I Am Queen Mary was unveiled in Copenhagen in March, 2018 as part of a national effort to memorialize the centennial of Denmark’s $25 million sale of the Virgin Islands to the US and to help Denmark confront its colonial history in the Caribbean. The statue is the work of La Vaughn Belle, a native of St. Croix and Jeannette Ehlers, a Dane, who used 3D technology to merge scans of their own bodies to create the sculpture. Queen Mary is seated in a rattan chair, a torch in one hand and a cane knife in the other. It is the first statue in Denmark to honor a Black woman. It is installed in front of the West India Warehouse.
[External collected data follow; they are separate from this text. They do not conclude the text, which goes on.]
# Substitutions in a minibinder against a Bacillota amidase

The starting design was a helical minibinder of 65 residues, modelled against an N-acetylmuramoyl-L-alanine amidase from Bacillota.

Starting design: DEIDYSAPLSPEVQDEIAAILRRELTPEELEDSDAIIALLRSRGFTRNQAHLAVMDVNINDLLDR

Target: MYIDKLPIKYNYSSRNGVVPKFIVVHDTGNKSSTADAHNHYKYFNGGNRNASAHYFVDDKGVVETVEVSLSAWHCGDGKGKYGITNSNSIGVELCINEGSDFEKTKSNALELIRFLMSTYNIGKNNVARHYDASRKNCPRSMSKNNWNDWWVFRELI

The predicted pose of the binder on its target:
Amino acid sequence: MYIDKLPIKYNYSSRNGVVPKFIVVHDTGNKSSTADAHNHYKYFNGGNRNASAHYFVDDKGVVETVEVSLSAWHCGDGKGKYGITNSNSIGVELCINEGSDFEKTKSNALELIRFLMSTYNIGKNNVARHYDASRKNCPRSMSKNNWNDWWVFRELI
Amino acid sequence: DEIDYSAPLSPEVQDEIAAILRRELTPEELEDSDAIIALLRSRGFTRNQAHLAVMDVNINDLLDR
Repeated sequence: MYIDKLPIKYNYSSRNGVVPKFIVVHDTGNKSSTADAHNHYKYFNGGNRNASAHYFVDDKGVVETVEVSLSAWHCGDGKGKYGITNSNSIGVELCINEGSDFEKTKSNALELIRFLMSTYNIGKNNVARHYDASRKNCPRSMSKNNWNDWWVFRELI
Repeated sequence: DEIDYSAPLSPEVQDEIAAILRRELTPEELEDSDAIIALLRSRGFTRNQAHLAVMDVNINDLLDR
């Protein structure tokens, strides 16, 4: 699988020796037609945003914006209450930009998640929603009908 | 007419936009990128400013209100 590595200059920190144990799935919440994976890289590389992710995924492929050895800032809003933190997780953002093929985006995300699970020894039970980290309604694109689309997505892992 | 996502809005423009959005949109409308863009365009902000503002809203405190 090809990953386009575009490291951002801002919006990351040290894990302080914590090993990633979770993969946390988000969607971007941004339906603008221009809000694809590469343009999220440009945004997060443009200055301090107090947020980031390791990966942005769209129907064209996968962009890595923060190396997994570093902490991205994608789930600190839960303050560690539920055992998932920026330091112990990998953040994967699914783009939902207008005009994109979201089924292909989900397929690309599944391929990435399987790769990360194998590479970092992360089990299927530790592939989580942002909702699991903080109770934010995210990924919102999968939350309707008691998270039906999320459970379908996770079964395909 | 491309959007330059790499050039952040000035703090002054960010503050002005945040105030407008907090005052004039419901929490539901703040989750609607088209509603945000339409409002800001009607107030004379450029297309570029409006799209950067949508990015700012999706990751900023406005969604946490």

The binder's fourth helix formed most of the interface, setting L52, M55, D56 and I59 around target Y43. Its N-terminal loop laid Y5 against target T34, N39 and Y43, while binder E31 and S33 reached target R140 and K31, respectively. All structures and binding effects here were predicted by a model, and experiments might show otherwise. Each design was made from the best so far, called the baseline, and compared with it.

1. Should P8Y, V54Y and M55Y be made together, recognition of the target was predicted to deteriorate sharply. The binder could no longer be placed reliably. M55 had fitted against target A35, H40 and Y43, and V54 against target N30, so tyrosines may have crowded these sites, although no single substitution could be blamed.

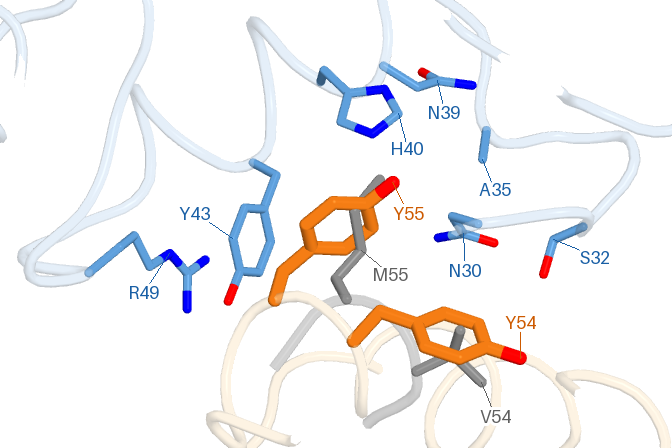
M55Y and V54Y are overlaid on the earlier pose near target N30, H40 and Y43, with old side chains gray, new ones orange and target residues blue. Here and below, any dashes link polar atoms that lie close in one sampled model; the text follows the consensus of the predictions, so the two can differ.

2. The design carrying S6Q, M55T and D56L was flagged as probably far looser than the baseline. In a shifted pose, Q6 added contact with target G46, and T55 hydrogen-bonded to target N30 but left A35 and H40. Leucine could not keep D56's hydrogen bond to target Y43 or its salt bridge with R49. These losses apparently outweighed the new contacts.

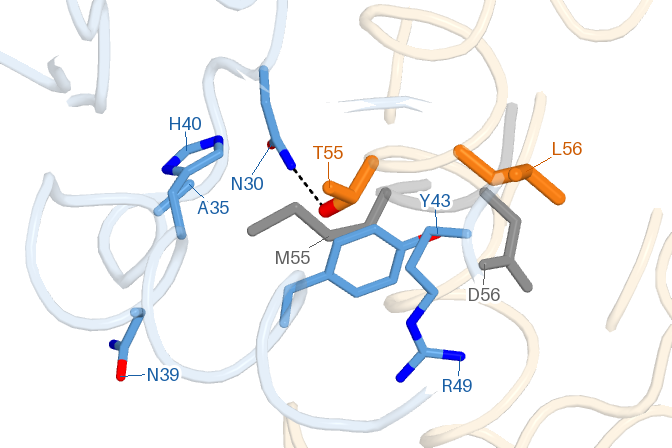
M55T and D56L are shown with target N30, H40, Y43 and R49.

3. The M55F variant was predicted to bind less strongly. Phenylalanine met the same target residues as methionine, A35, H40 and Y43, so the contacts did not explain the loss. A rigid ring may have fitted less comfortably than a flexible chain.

Her positioning recalls a 1967 photograph of Black Panther founder Huey P. Newton, who was clutching a rifle and a spear.

 

The Three Queens Fountain at Blackbeard’s Castle, St. Thomas, Virgin Islands, honors Queens Mary, Agnes, and Mathilda


I’ve wrestled with the appropriateness of including monuments to liberation struggles in this compendium of peace and justice monuments because so many of them commemorate and ultimately celebrate armed struggle. Where is the peace in that? These statues are neither peaceful nor nonviolent; they do, however, commemorate acts of justice and are deserving of study.